Было установлено, что Потоцкий служил в гестапо, шпионил за партизанами, злобно издевался над местным населением, особенно почему-то над колхозниками. Он схватил и повесил советскую радистку, выпрыгнувшую ночью с самолета и заблудившуюся около деревни Котовки. Девушка не успела в него выстрелить, но, как рассказали колхозники, рукояткой пистолета выбила ему два зуба. Отсутствие передних зубов подтверждало это сообщение.
Партизанский суд приговорил Потоцкого к расстрелу. Егору было приказано привести в исполнение приговор.

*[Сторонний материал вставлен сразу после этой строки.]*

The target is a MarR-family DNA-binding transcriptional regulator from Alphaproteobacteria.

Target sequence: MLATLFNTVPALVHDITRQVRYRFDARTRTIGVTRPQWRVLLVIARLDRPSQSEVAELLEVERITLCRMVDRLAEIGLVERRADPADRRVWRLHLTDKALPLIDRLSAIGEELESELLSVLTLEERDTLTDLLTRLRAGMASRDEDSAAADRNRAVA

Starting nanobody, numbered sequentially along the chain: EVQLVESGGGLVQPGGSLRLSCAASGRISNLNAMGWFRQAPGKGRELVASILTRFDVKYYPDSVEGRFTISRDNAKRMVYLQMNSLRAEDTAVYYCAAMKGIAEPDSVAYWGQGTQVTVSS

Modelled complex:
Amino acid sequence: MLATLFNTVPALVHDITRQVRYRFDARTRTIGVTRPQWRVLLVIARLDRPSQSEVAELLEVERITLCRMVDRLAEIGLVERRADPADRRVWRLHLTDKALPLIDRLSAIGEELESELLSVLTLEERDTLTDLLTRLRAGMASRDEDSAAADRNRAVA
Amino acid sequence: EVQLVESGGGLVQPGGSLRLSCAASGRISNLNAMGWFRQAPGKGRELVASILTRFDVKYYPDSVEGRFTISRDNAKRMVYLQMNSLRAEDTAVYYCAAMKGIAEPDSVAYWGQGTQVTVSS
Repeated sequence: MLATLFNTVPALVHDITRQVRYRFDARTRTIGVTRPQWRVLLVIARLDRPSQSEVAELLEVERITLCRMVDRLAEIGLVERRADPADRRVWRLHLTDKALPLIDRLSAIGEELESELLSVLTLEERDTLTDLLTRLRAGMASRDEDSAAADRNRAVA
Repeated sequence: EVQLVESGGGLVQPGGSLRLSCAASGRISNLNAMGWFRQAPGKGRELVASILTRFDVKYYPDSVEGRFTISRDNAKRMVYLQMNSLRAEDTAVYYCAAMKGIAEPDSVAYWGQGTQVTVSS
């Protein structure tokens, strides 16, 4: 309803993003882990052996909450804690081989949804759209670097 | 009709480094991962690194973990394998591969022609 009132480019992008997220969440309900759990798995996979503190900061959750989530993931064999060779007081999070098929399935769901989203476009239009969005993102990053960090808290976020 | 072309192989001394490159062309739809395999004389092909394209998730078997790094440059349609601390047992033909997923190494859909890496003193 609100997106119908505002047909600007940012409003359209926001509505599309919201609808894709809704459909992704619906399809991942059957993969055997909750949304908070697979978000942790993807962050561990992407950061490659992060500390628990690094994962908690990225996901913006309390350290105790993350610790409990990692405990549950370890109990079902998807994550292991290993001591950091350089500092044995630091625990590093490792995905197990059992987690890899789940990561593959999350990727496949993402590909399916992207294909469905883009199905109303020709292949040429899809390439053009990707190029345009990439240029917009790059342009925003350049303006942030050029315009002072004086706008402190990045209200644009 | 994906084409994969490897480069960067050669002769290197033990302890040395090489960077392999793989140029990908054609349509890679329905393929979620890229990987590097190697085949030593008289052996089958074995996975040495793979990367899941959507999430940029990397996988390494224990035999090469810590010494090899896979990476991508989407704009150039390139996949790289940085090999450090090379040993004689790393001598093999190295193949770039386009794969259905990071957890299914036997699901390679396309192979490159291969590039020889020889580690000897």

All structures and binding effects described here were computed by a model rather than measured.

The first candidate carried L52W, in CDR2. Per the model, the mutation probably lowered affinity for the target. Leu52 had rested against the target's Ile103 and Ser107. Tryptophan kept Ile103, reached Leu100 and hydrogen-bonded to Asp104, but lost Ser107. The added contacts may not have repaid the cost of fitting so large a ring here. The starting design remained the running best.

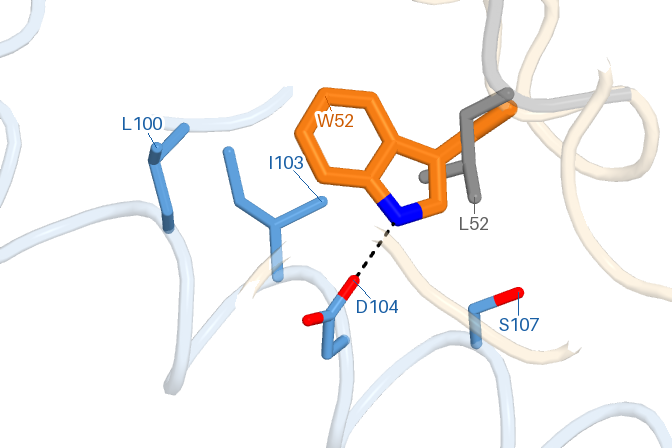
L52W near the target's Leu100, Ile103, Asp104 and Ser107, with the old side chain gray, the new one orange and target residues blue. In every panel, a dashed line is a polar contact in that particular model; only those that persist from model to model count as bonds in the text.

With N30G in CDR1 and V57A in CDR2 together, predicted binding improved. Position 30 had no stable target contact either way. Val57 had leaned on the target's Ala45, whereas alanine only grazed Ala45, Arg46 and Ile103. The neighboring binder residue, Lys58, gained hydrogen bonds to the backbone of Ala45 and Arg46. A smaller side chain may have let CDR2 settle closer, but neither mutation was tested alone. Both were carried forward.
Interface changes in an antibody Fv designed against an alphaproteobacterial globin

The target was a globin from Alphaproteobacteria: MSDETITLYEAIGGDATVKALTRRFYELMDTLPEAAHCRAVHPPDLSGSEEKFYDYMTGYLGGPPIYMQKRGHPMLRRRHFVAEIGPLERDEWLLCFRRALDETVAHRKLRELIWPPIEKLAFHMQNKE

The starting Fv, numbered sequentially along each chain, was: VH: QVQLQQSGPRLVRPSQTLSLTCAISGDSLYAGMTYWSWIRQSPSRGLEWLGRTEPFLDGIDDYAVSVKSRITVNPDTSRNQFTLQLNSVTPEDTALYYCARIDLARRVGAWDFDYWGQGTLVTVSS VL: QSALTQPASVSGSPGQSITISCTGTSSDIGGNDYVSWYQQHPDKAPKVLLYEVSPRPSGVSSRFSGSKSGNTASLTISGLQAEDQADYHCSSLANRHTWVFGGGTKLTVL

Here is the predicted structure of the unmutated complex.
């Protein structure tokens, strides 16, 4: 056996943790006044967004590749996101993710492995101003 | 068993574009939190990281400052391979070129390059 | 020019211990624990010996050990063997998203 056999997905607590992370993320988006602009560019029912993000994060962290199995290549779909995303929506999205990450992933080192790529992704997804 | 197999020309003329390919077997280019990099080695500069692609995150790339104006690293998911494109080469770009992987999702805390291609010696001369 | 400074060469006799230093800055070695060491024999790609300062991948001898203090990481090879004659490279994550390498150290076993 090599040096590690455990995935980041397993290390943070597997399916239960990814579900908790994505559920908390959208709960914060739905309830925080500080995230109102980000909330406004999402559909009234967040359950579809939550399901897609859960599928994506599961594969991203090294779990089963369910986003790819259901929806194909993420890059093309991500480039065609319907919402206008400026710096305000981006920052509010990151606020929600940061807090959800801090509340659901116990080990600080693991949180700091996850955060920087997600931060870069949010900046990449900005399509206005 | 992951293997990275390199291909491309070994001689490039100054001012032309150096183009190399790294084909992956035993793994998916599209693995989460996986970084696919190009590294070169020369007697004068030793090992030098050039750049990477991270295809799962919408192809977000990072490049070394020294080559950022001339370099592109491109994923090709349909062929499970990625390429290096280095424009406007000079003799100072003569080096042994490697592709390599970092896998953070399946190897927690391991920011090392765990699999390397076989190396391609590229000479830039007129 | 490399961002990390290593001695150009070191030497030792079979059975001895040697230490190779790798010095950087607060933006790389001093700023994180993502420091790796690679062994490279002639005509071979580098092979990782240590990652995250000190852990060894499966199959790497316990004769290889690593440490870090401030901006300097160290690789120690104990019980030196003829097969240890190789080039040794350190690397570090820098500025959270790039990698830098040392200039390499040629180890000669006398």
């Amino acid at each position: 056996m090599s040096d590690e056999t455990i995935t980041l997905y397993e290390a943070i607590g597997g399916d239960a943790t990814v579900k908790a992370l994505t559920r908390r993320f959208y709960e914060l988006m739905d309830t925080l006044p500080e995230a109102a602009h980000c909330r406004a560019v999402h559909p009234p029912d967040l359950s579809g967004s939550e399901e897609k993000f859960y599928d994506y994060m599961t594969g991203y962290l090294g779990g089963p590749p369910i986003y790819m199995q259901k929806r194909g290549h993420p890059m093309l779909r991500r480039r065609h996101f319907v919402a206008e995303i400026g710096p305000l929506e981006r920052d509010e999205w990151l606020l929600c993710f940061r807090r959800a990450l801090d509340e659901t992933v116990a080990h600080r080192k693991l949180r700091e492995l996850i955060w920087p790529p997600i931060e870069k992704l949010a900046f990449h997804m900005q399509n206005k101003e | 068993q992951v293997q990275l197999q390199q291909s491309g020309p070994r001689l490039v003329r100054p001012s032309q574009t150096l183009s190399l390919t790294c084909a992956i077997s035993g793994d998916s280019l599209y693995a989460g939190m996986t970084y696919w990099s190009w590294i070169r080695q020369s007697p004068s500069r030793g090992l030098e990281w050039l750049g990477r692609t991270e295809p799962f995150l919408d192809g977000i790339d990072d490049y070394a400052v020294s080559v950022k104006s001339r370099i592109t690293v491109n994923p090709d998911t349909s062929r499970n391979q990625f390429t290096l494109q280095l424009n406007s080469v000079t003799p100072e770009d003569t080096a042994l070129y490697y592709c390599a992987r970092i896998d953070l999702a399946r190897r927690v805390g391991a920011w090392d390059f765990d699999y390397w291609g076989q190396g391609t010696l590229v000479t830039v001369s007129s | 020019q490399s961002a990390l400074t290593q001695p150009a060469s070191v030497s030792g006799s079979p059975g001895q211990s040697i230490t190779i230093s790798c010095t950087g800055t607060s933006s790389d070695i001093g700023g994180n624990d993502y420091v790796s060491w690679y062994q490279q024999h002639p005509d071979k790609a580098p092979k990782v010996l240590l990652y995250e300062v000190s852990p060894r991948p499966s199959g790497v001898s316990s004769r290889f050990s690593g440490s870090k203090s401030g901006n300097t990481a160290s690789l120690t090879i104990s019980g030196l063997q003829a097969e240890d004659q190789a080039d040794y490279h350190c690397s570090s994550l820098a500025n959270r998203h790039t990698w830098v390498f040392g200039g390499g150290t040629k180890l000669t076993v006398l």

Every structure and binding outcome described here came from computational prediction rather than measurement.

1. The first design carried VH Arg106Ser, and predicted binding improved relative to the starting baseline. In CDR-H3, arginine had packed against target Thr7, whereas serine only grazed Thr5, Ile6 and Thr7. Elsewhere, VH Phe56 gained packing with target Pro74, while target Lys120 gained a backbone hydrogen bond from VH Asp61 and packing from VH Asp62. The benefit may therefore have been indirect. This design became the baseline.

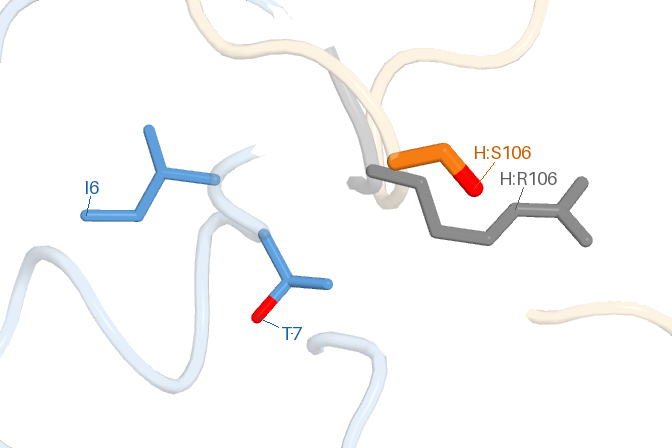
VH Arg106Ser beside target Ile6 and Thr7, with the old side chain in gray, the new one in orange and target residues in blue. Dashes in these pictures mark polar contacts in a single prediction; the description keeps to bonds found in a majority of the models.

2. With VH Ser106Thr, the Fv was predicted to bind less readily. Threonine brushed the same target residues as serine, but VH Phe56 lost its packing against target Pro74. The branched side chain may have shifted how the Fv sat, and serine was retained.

— Охотно согласен покарать предателя Родины. Дело законное, — заявил разведчик.
Уже под вечер Егор повел осужденного за лагерь. Потоцкий шагал тяжело, словно на ногах его висели гири. Пройдя метров тридцать, он упал на траву и отчаянно заскулил...
— Вытри под носом, кролик! — крикнул Егор, равнодушно наблюдая, как Потоцкий катается по траве.
— Товарищ, позови командира, один секрет скажу...
— Фашистский волк тебе товарищ, прохвост!—огрызнулся Егор, оскорбленный таким обращением, но все же крикнул проходившему мимо партизану, чтобы он позвал командира отряда.
— Что за секрет хотели вы сообщить? — спросил подошедший Гуров.
— Товарищ командир, дайте кровью вину искупить! — молил Потоцкий. — Я еще буду полезен для страны.
— Вы обещали какой-то секрет сообщить, говорите! — напомнил опять Гуров.
Но Потоцкий только просил пощады.
— Да не верьте, товарищ командир! Какой у гестаповского холуя может быть секрет? — раздраженно проговорил Егор. — Просто он хочет продлить хоть на одну минуту свою подлую жизнь. А на расправу оказался жидок, гад!
Егор оттянул затвор автомата на боевой взвод и вопросительно глянул в лицо Гурову. Командир отряда молча повернулся и пошел прочь...
IX
Начиналась осень. Уже не полыхали, как летом, зори. Ночи стали длинные. Разведчики вздохнули свободнее. Найди-ка его, партизана, в темной осенней ночи!
Стоял сентябрь, самый разгар бабьего лета. Погода держалась ясная, но по вечерам уже становилось холодно, и партизаны дольше обычного засиживались у костров.
Уже давно пропали комары, все лето надоедавшие людям. Разве какой-нибудь один ночью в закрытом шалаше вдруг почувствует тепло и громко зазвенит в темноте.
Серели, жухли травы. Только на мшистых бугорках, образовавшихся от сгнивших пней, ярко зеленели мелкие брусничные лепестки.